第9話 私は桃瀬に嫉妬する

ここで一週間後に練習試合なんて……


「さすが、先輩なら、いけます!」


 すかさずに桃瀬が月夜の腕を組んでいた。


「そうだとも、天音。あの面打ちなら大丈夫だ。私が油断していたとしても、一本とれたのだから、これなら大丈夫だ」


 宍戸先輩が月夜の肩をたたく。


 まけおしみで認めている大物感だしているけどね皆わかってるよ。

 

 宍戸先輩……カッコ悪い……


「そんなに私を期待をしてくれるなんて!」


 月夜は感激している。


 うわっ、そんな簡単なはずかしなるよ………この茶番。


 宍戸先輩も引いてる。


 たぶん、記憶喪失になってから、より素直になっている気が……


「次も勝てますよ! 月夜先輩!」


小手越しに手をにぎる桃瀬、うらやましいな。


なんで、あんなにアピールできるんだろう。

キラキラした目の桃瀬。そんな彼女に月夜も純真にみている。


「みんな、ありがとう……そんなに」


グスりと涙をふく月夜。


いいよね。純粋な月夜にあこがれた。


 人を疑わないというか……だから、私の恋人の話を受け入れてしまったんだろうけど……それって……本当は。
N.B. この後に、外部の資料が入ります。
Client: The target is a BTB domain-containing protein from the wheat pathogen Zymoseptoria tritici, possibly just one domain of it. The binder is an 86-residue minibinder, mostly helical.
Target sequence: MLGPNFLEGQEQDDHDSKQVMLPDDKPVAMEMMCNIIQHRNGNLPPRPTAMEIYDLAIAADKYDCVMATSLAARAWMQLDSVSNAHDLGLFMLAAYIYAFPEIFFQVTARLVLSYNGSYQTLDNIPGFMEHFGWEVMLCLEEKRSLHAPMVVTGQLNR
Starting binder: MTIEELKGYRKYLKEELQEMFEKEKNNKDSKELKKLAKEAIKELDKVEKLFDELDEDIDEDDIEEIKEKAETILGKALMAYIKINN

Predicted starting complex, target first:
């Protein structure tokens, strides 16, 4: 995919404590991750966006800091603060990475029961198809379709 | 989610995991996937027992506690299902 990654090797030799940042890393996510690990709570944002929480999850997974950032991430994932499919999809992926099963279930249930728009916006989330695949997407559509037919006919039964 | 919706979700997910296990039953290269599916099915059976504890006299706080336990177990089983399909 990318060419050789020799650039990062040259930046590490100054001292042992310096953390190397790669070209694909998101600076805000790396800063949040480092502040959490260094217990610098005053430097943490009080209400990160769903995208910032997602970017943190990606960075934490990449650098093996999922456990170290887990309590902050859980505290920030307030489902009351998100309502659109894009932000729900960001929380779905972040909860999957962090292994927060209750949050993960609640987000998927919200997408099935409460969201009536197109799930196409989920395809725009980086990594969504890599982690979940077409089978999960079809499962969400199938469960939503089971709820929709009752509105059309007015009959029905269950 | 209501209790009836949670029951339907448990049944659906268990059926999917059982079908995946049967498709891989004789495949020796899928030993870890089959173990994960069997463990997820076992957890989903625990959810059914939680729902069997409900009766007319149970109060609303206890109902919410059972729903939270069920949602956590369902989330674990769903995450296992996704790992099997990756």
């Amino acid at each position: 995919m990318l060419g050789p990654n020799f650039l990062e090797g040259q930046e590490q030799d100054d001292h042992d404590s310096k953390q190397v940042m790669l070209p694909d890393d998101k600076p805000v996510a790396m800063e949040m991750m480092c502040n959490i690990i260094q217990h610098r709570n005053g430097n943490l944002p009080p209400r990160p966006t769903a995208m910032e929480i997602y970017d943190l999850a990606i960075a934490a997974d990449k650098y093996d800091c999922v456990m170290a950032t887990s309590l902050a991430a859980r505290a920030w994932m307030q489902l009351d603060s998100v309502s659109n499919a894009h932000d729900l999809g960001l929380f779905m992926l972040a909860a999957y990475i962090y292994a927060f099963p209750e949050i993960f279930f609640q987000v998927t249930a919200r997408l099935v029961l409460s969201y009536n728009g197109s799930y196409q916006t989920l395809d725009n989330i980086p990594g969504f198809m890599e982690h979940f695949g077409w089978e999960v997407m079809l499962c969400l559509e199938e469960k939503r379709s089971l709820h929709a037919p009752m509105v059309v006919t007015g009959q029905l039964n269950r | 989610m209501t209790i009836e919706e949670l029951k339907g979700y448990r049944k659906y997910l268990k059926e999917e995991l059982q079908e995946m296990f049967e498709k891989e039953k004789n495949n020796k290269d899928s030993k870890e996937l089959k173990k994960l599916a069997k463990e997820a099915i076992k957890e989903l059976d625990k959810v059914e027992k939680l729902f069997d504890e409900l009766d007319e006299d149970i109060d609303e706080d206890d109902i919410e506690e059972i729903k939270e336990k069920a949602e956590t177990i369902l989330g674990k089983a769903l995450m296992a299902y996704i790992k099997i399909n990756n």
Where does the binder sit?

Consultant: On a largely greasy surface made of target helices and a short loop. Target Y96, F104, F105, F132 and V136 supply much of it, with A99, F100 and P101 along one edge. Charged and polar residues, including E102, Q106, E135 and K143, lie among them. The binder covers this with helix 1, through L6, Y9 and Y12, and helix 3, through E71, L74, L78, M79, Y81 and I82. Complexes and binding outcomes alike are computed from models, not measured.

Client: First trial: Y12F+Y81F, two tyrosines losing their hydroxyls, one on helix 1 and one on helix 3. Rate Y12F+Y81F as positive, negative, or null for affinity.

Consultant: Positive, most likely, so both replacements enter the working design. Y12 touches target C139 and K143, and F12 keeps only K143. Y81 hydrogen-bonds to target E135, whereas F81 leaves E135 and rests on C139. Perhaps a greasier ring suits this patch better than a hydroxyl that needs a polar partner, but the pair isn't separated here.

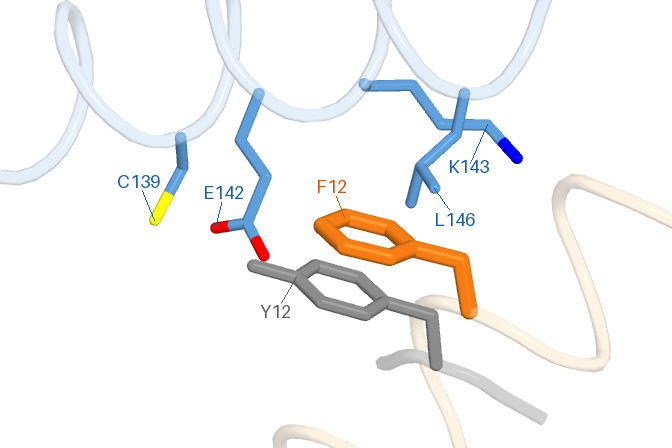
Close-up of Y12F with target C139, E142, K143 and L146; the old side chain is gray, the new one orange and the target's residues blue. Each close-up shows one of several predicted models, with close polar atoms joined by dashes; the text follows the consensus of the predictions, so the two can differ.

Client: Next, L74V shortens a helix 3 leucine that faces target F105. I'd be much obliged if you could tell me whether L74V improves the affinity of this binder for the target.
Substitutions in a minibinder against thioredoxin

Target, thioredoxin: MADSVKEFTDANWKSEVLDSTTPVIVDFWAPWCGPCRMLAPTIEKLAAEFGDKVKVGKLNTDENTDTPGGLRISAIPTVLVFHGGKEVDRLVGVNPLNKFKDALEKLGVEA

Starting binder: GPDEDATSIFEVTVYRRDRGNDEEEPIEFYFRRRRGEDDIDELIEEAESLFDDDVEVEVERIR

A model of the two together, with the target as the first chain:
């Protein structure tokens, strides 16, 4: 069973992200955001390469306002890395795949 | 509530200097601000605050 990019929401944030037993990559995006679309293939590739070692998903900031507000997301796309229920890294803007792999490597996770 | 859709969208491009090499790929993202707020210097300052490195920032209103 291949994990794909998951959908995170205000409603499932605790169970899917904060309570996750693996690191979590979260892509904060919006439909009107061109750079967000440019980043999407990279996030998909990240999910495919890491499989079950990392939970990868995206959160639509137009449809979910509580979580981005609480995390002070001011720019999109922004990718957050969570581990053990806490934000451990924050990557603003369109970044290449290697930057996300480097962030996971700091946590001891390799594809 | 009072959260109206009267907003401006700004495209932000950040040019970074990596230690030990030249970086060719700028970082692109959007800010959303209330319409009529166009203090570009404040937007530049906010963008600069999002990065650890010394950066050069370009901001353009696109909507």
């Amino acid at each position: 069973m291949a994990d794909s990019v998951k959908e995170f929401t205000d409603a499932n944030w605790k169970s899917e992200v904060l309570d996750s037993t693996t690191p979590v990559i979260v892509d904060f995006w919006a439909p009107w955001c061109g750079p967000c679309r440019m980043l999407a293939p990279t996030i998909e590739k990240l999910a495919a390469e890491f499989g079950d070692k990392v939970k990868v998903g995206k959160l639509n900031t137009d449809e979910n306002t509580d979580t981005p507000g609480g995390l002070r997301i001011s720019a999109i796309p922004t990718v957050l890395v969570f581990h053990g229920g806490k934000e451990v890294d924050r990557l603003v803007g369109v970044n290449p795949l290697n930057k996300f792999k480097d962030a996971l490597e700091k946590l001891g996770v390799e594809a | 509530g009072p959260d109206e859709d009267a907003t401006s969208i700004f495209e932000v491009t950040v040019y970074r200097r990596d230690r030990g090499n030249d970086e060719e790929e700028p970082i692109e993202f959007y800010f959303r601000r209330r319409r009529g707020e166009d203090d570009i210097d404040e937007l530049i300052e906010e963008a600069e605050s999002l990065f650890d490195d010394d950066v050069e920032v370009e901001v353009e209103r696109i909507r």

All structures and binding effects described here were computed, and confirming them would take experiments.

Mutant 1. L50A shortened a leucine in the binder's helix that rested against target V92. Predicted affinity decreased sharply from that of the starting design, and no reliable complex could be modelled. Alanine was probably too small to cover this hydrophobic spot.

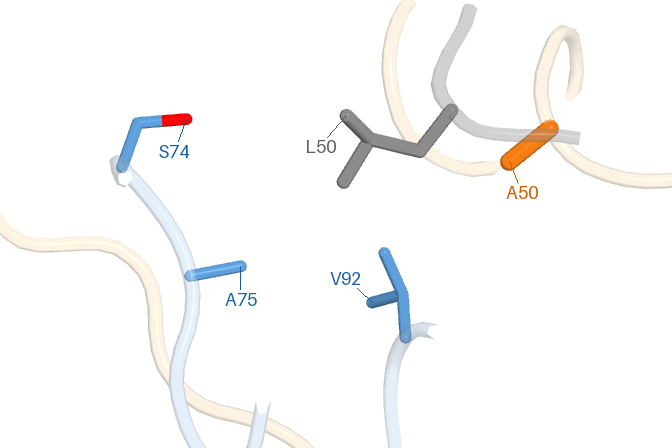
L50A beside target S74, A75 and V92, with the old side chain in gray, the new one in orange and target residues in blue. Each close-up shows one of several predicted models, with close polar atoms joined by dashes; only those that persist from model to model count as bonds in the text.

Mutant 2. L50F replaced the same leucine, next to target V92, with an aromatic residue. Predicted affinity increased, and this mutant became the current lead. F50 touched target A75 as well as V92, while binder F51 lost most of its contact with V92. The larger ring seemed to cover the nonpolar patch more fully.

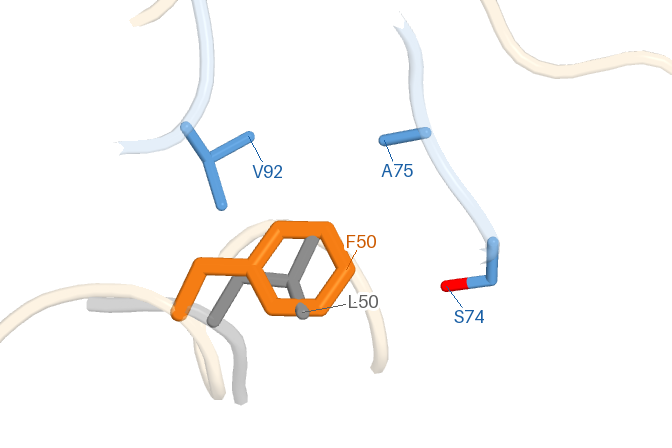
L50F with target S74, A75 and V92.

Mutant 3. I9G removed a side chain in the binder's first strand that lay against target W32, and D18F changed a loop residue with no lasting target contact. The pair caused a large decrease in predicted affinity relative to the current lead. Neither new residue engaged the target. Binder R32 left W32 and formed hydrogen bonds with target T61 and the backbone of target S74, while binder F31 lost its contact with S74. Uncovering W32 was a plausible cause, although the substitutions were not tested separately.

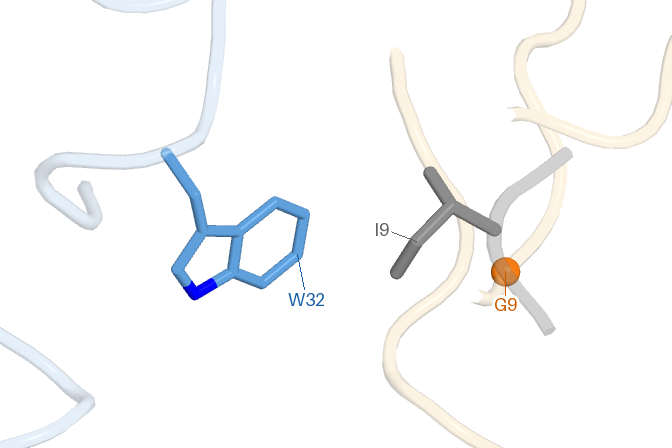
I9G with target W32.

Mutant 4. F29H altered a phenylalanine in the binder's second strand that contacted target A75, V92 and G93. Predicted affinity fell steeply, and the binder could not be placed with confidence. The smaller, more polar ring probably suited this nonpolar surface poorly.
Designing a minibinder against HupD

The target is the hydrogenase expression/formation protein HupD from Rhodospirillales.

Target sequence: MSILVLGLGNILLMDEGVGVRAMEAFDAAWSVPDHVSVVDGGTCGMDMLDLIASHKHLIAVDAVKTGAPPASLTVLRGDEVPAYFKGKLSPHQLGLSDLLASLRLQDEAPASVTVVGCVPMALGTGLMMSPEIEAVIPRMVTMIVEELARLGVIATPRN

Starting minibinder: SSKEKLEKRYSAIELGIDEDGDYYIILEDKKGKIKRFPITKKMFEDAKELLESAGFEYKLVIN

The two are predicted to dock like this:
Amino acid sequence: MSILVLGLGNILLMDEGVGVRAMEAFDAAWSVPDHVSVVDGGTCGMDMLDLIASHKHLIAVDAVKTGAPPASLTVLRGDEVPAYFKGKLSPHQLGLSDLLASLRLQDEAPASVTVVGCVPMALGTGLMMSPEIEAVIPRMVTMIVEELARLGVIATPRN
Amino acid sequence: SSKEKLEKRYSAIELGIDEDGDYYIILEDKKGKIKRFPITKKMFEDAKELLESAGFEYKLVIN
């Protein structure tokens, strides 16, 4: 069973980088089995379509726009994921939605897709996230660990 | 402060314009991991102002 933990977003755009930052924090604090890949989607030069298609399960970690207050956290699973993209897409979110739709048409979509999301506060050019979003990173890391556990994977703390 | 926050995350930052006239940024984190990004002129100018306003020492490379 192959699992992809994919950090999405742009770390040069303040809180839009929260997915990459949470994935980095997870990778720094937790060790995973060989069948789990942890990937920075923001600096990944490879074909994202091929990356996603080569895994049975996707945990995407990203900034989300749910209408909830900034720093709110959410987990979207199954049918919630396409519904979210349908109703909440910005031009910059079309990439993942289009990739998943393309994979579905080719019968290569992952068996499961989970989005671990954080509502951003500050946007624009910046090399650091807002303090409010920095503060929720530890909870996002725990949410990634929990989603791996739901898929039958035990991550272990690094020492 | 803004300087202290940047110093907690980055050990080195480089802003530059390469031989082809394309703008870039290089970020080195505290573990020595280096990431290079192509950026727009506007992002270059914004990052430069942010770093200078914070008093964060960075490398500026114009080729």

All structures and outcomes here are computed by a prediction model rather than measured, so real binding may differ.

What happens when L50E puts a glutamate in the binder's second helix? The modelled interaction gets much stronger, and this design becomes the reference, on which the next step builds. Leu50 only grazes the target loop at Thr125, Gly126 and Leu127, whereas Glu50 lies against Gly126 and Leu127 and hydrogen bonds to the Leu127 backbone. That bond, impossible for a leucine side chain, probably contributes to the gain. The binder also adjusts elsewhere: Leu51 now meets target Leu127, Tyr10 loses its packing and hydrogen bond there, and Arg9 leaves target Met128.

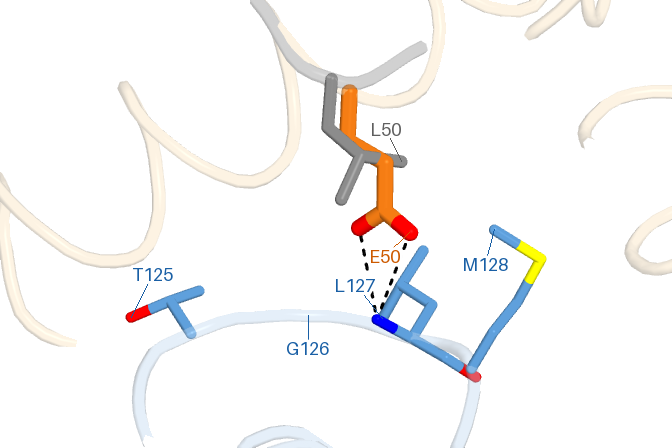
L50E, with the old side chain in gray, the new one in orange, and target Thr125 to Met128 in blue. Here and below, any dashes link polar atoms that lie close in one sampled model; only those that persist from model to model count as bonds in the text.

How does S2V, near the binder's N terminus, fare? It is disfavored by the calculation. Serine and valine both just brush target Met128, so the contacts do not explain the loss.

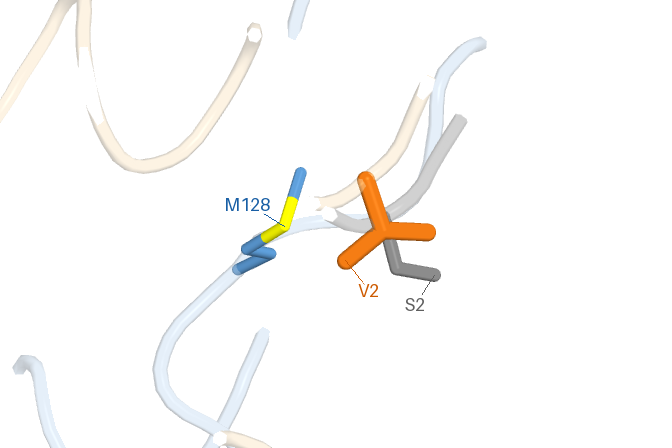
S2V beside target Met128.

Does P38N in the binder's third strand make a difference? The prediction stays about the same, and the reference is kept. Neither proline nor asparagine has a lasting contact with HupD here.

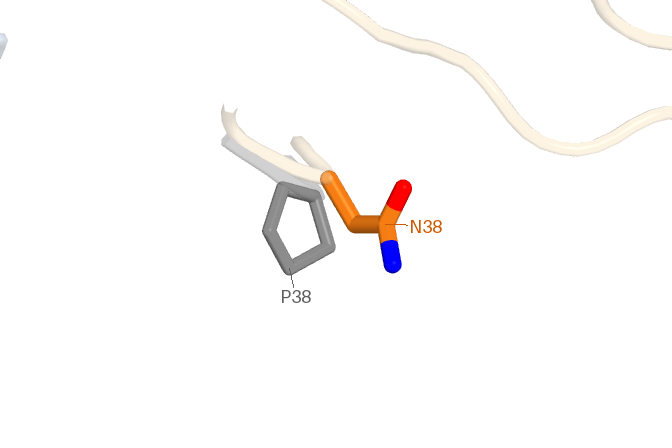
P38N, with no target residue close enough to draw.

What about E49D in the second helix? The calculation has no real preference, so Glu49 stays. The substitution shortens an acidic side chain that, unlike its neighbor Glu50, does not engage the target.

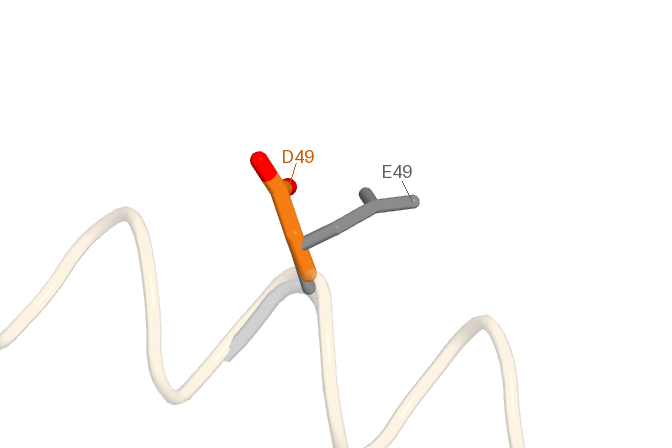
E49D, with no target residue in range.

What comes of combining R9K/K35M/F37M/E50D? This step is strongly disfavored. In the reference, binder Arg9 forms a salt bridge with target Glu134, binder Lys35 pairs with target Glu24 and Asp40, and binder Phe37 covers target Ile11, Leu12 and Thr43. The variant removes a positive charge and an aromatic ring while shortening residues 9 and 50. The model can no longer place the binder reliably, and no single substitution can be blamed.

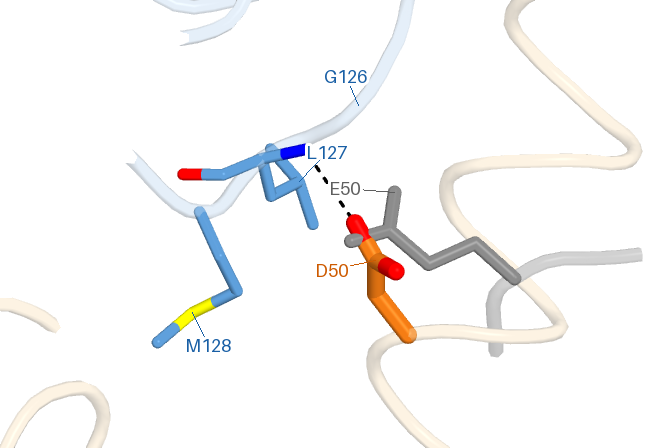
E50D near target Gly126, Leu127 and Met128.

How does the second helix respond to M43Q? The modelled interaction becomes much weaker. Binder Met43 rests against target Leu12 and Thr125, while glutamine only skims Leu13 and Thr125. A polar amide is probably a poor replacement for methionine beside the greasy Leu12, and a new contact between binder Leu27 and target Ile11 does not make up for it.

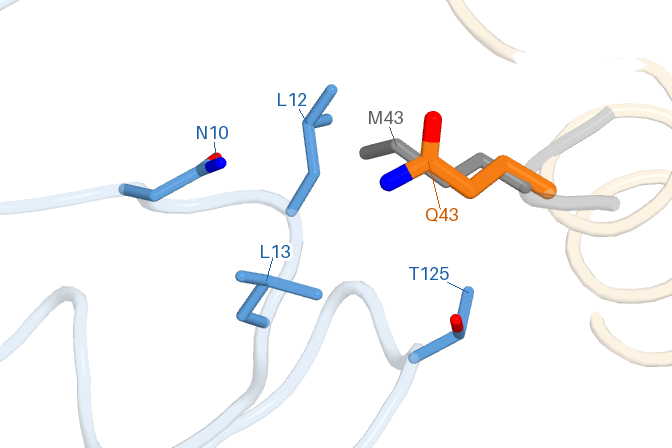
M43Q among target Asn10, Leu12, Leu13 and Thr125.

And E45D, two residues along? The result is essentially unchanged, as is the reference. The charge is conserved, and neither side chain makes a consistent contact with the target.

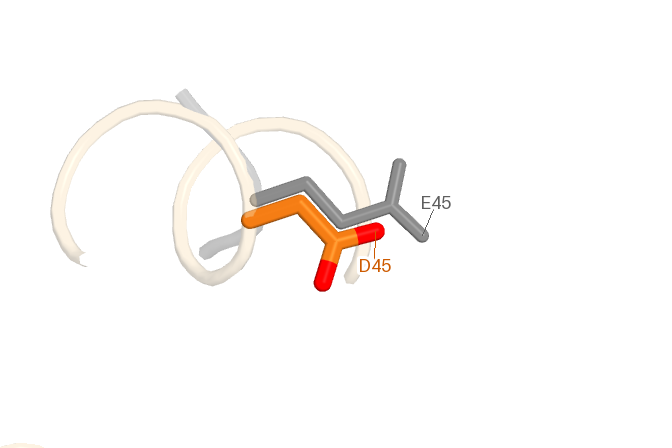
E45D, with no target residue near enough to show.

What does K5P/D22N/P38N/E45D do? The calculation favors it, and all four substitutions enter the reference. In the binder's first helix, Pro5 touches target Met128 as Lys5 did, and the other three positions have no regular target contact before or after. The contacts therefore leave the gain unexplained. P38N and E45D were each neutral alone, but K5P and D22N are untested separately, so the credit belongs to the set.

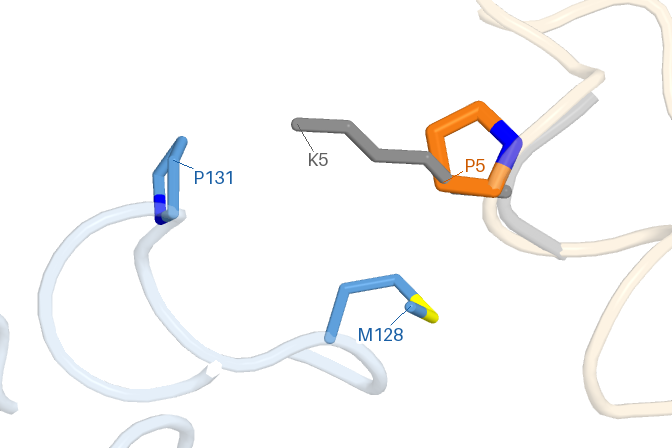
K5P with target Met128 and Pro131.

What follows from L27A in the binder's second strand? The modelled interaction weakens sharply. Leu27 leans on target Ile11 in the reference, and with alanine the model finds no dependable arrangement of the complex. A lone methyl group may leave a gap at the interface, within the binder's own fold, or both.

 思い悩んでしまう。ほんとは月夜は別に好きな人が……男の人じゃなくても。


「月夜先輩、すごいです! すごいです!!  尊敬します!!」


「小春。うれしいよ」


 あんな風に無邪気にしがみつく桃瀬のほうが。 

 小柄で愛らしい後輩って、しかも慕ってくれているって……


 うらやましい、私はあんなに月夜にしがみつけない。


 暗い欲望がつのってしまう。


 これって、昔から感じてた。

 ちやほやされる月夜、一番初めに好きになったのは私だった。


 気づけば、みんなに月夜に好かれようとしてる。

 桃瀬なんて素直に、好きをしめしていた。


ねぇ、私って恋人になればさ、特別になれるって信じていたけど、でも、本当はどうなの。


 わからなくなる。


月夜周りと宍戸先輩は勢いに盛り上がった。


けど、それだけじゃない。


「あ、あの、1週間後の試合、天羽さんには辛くないですか?」


でも、同時に月夜がいないことで試合でれるかもしれない部員は慌てているだろう。


だって、月夜の入院で試合に出れたのは後藤先輩だったし。


「大丈夫さ。手を抜いていたとはいえ、私から一本取れるんだから、天羽は大丈夫さ」


にこやかに宍戸先輩が口にする。

空気を読まないように。


わかるよ。彼女は月夜には劣る腕前なのだから、先輩と月夜がいなくならない限り、試合にはでれない。


「けど……」


辛そうに顔を歪めていた、

なにせ、自分の立場は危うくなったんだ。


「ありがとう。心配してくれて、私は大丈夫だから……」


月夜は彼女にほほえむ。


あっ、そんなこと言われると彼女は何も言えない。


かわいそうに。


表情を隠すように下をむいている。


これも、嫉妬だよね。


あとは、先制が決めること、月夜のファンと宍戸先輩は、先制の判断をまっていた。


やがて、先生はため息をついて、決断する。


「しかたない。もう、すきにして」


先生の判断に盛り上がる人、下がる人。


でも、どちらの気持ちもわかる。

月夜の活躍をみたい私、そして、月夜が出ることででれなくなる可能性のある子。


月夜さえいなければ、月夜がいてくれでは、そんな二つの感覚がうずまいていた。